The shareholders of Caesars Entertainment Corporation and Eldorado Resorts have voted in favor of a merger that will see Eldorado acquire Caesars for a total consideration of US$17.3 billion.
In a weekend announcement following joint shareholder meetings held in Las Vegas and Reno respectively on Friday, Caesars and Eldorado revealed that holders of around 76% of Caesars stock voted on the merger with over 99% voting in favor. Likewise, holders of around 87% of Eldorado stock cast their vote with more than 99% also in favor.
“The transaction is expected to be consummated in the first half of 2020 and remains subject to the receipt of all required regulatory approvals, and other closing conditions,” the two companies said in a joint statement.
Eldorado is set to acquire the entire outstanding share capital in Caesars by way of a US$7.2 billion cash payment, 77 million Eldorado common shares and the assumption of Caesars’ outstanding net debt.
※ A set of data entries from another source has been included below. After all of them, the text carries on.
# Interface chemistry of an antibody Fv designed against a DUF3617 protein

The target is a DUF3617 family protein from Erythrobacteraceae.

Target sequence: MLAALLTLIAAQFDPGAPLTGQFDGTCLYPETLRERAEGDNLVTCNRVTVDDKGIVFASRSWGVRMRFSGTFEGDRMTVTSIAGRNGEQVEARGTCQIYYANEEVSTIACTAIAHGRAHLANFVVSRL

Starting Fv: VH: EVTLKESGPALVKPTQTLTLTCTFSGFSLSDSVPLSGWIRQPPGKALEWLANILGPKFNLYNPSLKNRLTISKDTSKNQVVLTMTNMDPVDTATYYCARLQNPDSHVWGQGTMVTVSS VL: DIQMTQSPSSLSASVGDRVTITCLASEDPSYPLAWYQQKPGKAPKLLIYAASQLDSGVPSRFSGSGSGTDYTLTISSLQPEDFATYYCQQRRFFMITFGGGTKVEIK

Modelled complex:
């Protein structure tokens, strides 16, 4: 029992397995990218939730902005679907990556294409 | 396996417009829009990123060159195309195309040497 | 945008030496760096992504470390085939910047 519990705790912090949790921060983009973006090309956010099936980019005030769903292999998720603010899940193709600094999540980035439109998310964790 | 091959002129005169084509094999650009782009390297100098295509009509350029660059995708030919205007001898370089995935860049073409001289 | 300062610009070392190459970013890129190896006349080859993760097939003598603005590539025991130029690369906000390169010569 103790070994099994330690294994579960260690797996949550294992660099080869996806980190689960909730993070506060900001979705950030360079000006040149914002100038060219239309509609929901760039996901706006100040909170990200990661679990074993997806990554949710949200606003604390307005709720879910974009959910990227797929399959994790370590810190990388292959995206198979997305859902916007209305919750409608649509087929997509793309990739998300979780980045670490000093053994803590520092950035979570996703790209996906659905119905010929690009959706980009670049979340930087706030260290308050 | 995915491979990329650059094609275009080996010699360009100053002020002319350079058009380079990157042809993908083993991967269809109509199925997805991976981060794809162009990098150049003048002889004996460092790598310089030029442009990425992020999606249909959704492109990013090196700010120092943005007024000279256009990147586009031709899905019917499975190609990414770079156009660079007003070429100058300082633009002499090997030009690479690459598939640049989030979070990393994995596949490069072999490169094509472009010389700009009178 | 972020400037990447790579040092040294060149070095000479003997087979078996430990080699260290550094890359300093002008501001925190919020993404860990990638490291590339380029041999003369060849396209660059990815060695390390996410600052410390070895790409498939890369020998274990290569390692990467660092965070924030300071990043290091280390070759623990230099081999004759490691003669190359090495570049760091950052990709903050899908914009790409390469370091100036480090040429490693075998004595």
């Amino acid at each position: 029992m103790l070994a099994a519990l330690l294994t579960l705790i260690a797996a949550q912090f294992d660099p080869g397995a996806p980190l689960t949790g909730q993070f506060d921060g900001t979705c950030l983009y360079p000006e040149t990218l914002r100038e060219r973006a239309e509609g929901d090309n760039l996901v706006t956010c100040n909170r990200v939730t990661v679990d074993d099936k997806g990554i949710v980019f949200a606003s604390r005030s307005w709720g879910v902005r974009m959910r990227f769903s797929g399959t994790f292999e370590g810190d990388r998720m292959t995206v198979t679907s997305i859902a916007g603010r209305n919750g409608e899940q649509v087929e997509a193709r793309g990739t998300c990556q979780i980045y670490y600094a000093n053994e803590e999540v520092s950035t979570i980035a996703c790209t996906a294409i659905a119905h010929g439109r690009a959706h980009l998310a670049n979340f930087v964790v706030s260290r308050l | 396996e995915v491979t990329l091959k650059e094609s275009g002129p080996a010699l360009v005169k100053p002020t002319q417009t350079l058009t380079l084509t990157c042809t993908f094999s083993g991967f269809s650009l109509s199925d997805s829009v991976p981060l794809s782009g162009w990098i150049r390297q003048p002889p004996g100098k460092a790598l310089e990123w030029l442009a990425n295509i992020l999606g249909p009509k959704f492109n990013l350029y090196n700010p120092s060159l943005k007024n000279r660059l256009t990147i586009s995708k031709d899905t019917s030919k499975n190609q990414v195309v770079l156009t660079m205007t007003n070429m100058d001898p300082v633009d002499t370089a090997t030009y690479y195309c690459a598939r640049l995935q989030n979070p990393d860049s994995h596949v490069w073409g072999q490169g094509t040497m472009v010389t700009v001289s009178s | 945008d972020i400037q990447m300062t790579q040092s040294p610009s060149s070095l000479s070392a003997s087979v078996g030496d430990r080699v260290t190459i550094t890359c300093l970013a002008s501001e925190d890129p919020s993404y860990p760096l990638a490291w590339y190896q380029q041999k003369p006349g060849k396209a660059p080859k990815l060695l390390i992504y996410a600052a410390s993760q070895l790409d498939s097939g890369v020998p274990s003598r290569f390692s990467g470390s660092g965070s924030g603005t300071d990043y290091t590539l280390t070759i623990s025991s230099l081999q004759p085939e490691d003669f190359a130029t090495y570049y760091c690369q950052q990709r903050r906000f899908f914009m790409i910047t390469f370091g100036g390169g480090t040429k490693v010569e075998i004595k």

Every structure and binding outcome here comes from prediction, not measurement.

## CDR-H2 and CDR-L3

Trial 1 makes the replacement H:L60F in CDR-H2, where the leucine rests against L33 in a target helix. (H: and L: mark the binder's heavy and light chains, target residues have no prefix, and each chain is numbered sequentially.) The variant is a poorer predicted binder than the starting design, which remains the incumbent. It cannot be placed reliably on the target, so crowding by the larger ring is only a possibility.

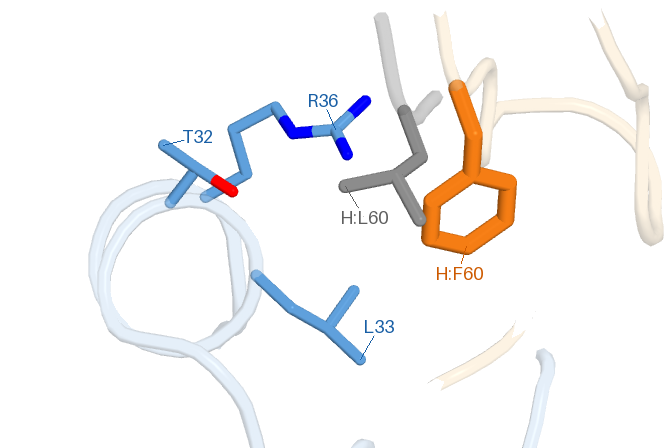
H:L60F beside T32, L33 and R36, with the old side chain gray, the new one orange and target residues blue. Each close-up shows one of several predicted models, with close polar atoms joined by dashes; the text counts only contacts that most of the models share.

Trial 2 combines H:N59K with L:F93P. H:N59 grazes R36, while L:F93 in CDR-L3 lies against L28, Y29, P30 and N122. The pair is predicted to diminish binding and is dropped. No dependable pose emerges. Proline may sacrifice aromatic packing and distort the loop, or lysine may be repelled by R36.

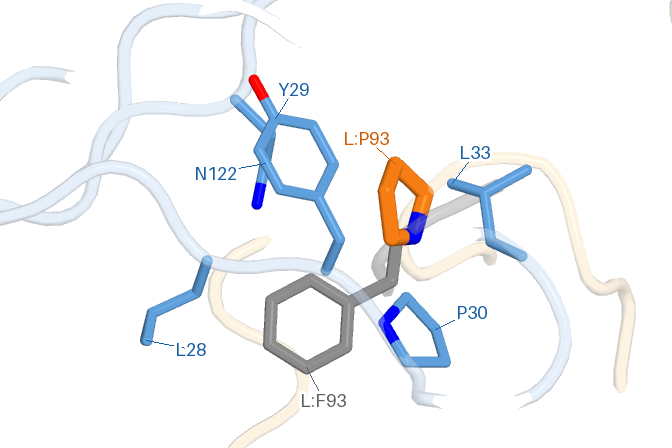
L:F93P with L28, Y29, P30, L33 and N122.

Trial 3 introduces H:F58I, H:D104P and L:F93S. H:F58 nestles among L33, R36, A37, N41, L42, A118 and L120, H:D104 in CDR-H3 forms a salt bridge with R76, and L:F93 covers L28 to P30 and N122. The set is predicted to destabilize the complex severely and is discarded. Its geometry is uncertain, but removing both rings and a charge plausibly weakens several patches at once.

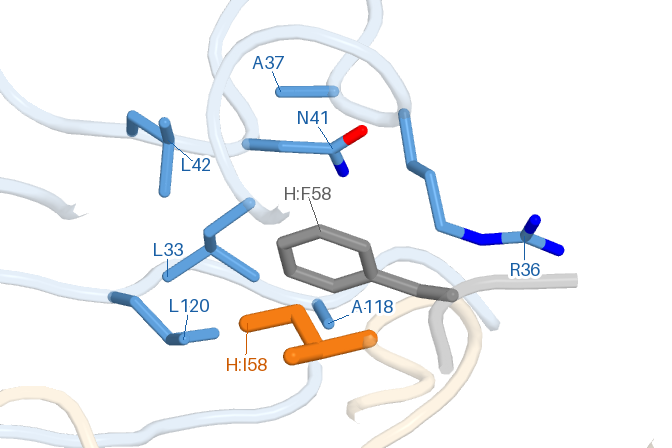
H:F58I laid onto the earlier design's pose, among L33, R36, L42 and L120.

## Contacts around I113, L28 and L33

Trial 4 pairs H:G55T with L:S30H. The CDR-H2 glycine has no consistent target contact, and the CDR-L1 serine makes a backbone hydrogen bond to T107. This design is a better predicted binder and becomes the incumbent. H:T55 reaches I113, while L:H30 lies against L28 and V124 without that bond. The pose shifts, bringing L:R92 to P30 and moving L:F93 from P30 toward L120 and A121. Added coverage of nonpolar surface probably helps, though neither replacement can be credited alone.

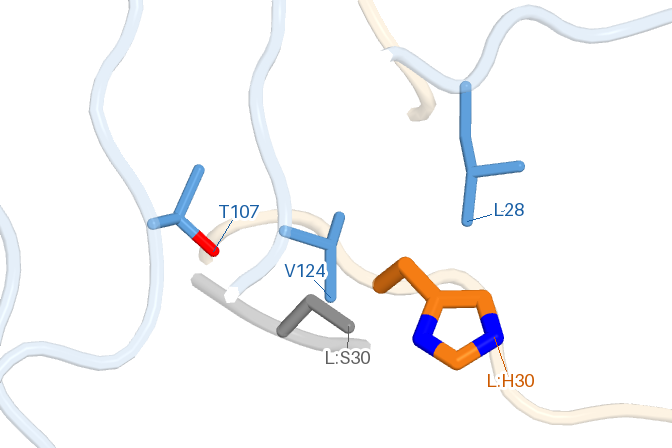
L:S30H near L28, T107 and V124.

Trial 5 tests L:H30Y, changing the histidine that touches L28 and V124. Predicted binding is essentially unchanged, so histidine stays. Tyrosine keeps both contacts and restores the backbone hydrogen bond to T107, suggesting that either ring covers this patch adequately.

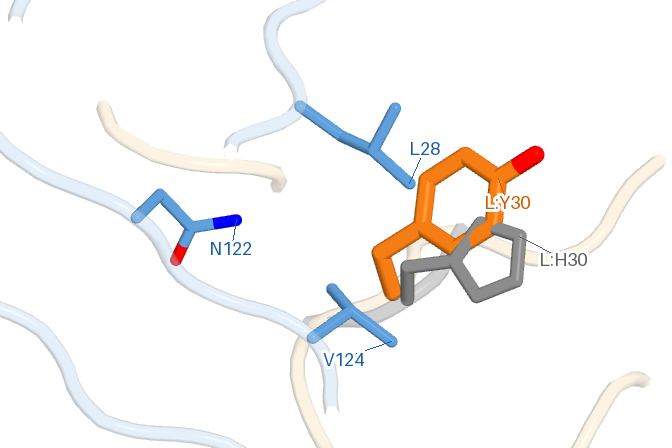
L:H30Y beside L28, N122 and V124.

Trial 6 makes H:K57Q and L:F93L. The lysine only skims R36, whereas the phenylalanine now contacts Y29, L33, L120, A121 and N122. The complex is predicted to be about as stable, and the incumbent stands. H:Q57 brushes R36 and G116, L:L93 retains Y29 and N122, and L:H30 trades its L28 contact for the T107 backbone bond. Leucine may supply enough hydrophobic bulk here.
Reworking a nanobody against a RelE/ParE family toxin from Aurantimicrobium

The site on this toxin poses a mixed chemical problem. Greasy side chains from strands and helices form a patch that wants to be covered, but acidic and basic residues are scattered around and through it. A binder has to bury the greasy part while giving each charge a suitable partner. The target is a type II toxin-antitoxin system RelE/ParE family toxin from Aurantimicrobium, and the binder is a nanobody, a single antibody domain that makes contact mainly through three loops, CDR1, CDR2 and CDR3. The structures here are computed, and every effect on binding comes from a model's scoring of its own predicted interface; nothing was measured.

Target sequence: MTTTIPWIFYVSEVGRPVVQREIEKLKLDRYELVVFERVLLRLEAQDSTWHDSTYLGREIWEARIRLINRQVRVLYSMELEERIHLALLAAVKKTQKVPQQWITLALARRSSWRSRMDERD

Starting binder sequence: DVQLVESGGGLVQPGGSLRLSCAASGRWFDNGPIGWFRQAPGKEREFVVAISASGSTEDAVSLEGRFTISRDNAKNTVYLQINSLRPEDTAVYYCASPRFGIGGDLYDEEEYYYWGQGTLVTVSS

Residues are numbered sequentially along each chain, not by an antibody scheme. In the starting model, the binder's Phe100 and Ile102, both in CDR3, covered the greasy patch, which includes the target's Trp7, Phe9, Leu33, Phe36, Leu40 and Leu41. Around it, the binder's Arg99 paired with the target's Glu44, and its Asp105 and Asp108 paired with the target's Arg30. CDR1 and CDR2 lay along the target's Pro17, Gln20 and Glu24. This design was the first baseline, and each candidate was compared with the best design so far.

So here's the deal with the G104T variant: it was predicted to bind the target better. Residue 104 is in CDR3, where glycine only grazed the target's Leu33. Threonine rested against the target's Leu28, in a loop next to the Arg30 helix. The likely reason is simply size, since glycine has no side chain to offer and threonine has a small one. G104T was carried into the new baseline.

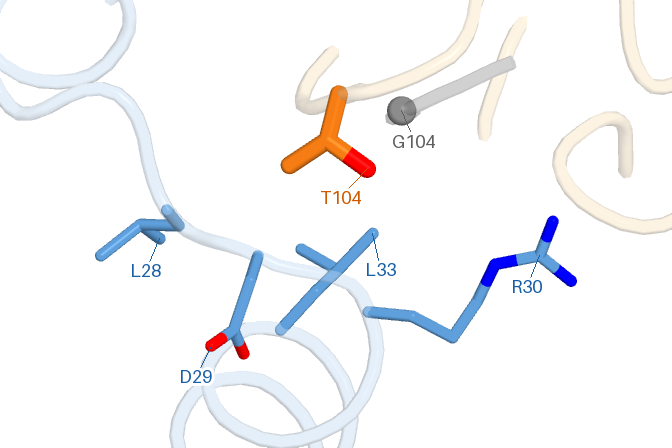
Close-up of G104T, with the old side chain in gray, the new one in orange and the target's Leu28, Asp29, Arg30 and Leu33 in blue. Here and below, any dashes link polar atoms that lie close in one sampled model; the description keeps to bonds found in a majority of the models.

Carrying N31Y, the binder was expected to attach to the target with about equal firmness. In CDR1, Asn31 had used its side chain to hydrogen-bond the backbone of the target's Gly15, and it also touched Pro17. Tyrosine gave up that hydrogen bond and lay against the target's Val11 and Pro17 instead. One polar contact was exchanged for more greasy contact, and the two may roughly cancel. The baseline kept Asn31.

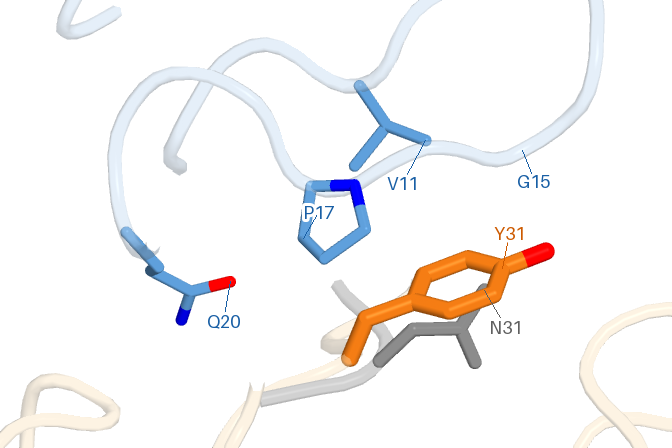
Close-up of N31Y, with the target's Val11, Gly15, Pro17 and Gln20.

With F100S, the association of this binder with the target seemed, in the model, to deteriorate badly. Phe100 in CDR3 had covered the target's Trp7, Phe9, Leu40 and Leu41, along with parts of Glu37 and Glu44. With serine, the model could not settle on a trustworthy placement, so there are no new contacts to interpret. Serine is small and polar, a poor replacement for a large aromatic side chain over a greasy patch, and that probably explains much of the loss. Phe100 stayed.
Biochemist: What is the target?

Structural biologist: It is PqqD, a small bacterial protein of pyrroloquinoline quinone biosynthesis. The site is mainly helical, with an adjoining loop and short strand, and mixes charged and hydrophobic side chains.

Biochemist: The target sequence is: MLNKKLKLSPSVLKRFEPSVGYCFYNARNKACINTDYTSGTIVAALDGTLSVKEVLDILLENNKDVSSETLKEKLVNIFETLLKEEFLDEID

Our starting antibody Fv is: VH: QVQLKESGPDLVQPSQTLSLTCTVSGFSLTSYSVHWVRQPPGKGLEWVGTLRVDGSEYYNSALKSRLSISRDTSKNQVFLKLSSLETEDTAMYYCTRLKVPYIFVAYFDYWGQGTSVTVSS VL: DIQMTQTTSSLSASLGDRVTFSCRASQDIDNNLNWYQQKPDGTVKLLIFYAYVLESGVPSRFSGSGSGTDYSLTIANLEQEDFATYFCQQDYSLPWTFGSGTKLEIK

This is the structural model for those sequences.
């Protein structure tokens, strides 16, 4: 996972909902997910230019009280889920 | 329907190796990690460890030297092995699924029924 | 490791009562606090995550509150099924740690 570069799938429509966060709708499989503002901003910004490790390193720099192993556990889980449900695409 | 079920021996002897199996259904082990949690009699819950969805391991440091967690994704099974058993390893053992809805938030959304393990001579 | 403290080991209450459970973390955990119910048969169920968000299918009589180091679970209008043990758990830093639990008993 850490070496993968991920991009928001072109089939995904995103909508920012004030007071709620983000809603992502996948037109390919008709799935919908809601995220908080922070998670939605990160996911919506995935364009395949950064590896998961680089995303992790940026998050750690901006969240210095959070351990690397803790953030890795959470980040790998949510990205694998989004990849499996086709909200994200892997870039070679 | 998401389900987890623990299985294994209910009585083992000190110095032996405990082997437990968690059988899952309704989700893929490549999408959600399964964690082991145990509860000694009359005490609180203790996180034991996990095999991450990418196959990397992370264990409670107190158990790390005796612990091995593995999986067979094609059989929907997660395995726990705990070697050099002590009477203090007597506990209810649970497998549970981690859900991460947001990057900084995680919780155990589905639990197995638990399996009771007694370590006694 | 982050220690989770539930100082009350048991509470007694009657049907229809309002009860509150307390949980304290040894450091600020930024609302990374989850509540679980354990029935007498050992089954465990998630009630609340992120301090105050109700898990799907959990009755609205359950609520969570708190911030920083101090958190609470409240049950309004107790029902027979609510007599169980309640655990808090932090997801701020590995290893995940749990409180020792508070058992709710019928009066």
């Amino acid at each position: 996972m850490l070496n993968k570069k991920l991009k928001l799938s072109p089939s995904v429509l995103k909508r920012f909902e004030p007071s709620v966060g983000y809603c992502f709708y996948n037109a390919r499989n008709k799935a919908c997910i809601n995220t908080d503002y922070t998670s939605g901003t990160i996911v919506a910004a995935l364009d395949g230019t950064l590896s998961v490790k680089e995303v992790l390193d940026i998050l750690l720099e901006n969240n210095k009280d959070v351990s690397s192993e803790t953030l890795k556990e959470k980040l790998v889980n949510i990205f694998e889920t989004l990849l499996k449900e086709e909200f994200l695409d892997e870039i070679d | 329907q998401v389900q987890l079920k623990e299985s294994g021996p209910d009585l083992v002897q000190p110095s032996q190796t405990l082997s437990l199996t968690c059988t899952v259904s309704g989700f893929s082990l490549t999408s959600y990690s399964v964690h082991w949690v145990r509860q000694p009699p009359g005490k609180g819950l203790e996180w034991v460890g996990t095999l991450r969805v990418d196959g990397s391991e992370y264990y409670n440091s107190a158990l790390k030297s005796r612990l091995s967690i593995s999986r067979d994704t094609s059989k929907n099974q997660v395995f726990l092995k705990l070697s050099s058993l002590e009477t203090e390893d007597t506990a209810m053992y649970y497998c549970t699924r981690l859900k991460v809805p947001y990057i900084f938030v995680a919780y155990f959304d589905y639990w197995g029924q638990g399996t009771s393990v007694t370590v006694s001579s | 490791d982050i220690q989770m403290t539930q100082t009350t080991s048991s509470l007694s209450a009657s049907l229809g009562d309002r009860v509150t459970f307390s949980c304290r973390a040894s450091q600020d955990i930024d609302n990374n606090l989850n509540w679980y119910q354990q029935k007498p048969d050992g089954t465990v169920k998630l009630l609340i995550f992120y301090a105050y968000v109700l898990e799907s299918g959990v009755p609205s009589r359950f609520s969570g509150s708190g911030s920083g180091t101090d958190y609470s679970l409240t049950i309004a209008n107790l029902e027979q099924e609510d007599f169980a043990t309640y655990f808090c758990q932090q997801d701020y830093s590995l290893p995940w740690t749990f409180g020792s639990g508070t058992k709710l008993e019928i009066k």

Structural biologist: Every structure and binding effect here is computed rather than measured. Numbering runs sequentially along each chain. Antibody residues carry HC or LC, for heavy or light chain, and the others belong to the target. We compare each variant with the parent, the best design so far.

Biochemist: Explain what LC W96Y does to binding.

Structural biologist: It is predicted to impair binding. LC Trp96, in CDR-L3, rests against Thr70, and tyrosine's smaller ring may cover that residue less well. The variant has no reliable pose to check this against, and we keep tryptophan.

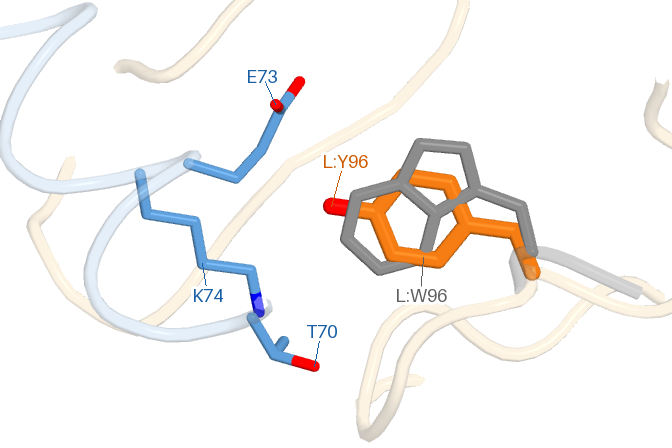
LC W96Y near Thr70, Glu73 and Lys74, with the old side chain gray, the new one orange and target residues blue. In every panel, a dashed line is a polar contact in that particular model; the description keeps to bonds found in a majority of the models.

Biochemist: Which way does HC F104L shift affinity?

Once granted regulatory approval, Caesars will merge with Eldorado subsidiary Colt Merger Sub Inc and become a new wholly-owned Eldorado subsidiary existing under the Caesars name.
In the meantime, the two companies have been busy streamlining their assets with Eldorado last month entering into an agreement with VICI Properties that will see VICI acquire Harrah’s New Orleans, Harrah’s Atlantic City and Harrah’s Laughlin Hotel & Casino for a combined total of US$1.8 billion.
Caesars has already sold the Rio All-Suite Hotel & Casino for US$516.3 million and announced in August that it would no longer pursue an IR license in Japan. However, work is continuing on its Korean IR in Incheon, due to open in 2021.